Grâce au développement de l’architecture gothique, les ouvertures occupent davantage de place. La tonalité des vitraux peut alors s’intensifier et la palette du peintre-verrier se diversifier.

Les fenêtres à portée de vue racontent des épisodes  de la vie du Christ et de celle des Saints. Au contraire, les fenêtres hautes présentent de grands personnages tels que la Vierge, les apôtres…

Les premières « grandes roses » apparaissent sur les façades de Notre-Dame de Paris, Chartres…

 

Au XIVème siècle

On assiste à l’amélioration de la qualité du « verre blanc » qui peut désormais être totalement clair et translucide. L’incolore se développe sous l’influence de la pensée cistercienne et franciscaine.

 

Au XVème siècle

La gamme de couleur compte désormais du violet et la célèbre sanguine, sorte de brun-rouge qui améliore la technique de la grisaille en permettant d’autres effets. Le camaïeu est très utilisé.

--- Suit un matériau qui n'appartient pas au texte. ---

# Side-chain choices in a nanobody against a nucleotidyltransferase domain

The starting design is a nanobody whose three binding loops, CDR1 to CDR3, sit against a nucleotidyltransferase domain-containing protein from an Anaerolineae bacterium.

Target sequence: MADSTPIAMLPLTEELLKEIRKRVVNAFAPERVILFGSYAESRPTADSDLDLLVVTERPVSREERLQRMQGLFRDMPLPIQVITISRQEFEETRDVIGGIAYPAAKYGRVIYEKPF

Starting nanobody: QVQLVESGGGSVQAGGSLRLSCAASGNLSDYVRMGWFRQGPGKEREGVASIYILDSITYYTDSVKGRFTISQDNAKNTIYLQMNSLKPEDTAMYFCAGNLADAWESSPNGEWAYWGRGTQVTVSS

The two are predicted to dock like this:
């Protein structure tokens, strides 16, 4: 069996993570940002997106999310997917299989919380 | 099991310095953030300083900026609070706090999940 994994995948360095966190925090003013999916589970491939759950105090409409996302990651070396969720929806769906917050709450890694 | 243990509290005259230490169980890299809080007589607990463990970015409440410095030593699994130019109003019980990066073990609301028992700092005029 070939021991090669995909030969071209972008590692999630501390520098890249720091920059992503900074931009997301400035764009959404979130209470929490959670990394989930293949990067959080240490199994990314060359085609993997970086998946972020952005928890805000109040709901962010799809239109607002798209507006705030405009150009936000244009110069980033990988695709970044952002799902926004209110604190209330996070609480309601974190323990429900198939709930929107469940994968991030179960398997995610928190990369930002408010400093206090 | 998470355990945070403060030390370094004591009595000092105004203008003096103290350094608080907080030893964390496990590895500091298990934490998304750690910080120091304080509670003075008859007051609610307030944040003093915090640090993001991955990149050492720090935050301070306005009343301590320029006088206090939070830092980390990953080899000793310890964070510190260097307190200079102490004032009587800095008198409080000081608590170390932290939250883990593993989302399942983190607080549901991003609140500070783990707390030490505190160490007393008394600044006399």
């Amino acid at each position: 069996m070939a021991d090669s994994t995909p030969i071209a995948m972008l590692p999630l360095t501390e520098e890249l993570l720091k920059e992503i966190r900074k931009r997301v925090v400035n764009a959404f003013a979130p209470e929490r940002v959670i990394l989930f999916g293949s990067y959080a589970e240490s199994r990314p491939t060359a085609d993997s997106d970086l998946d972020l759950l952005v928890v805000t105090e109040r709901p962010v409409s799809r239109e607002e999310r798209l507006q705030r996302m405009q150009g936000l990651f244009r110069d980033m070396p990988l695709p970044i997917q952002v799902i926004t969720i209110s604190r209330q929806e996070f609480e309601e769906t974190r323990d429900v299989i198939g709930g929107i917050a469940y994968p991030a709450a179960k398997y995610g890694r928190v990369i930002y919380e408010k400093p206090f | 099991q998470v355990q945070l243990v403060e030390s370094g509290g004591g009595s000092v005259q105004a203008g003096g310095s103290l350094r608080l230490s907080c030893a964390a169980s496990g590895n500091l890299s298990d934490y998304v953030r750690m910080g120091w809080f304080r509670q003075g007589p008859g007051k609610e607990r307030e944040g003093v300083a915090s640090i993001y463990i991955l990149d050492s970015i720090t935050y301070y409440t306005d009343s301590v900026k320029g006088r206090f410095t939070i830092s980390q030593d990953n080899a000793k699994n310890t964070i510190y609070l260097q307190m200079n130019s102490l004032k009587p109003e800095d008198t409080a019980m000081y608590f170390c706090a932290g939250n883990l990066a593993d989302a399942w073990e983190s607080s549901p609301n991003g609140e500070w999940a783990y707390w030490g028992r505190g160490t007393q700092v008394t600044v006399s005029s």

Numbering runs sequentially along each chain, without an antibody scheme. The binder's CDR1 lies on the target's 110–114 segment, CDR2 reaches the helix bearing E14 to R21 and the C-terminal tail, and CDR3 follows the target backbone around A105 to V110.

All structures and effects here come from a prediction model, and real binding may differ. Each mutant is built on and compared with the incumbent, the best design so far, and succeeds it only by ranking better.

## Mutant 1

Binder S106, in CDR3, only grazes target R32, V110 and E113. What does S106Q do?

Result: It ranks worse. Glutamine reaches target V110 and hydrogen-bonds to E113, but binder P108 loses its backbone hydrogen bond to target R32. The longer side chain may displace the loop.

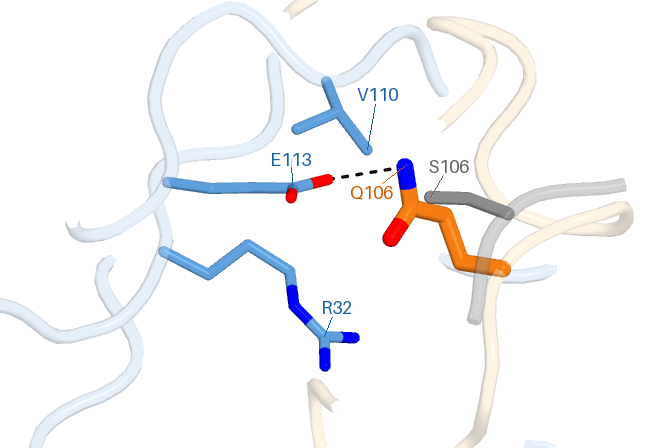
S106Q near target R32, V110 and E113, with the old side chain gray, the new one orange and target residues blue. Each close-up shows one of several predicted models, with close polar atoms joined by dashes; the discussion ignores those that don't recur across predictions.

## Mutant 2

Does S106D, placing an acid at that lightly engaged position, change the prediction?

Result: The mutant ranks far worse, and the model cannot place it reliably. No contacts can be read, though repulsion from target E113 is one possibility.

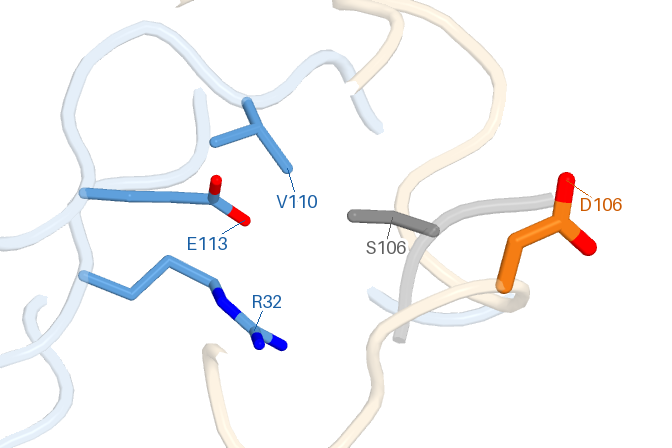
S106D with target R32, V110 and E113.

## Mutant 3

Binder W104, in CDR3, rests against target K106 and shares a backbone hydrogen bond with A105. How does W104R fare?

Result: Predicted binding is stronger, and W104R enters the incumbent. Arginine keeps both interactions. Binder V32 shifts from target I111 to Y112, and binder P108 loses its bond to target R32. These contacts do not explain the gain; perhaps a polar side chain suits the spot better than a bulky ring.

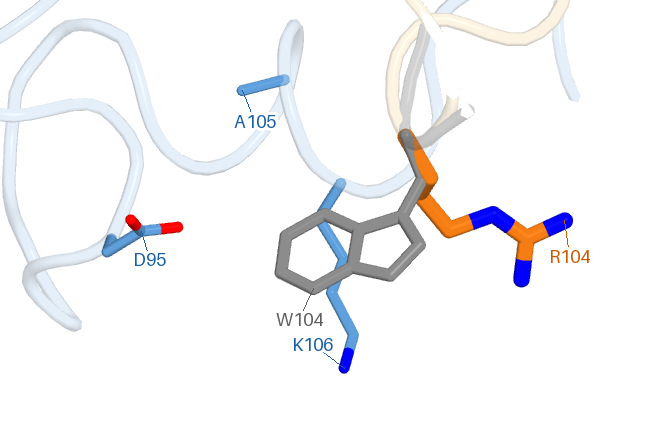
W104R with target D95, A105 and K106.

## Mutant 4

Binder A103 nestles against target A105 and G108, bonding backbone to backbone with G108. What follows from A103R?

Dans l’évolution du style, on constate un perfectionnement des règles de la perspective, du sertissage en chef d’œuvre et de la gravure.

Le sertissage en chef d’œuvre désigne l’incrustation d’un verre, souvent rond, tenu par un plomb, à l’intérieur d’un autre verre plus grand et de couleur différente.

C’est un travail extrêmement délicat, il permet au compagnon d’obtenir sa maîtrise, d’où le nom de chef d’œuvre. Ce procédé permet de dessiner les blasons des donateurs ou encore le décor des vêtements.

A cette époque, l’utilisation du papier se développe ainsi que la technique de l’estampe. Les estampes s’échangent facilement entre pays, l’iconographie subira alors cette influence venue d’ailleurs.

 

A la Renaissance, XVIème siècle

Le décor et le goût italien sont très prisés. Les scènes et les visages deviennent de plus en plus réalistes, les formes de plus en plus précises et les couleurs de plus en plus nuancées.   

 

Au XVIIème siècle

Le besoin de clarté s’accommode avec l’art classique, le goût va aux vitres branches ornées.

 

Au XVIIIème siècle

Le vitrail de couleur est totalement banni.

 

Au XIXème siècle

Le vitrail décoratif refait surface. Il donne naissance à de véritables entreprises industrielles…Le vitrail, standardisé se vend même sur catalogue…

La peinture française est en pleine expansion, cependant ce n’est pas le cas du vitrail, il reste à part, cantonné dans un pastiche dénué de toute créativité.

C’est à l’arrivée du mouvement Art nouveau que le vitrail va redevenir un art vivant.

 

Au XXème siècle

Afin de s’opposer au vitrail commercial, des Atelier d’Arts Sacrés sont instaurés en France dès 1920.

 

Le vitrail contemporain

En France, au cours des dernières années, le vitrail a pris un grand essor. Cela lui a permis d’être redécouvert dans les années 1990.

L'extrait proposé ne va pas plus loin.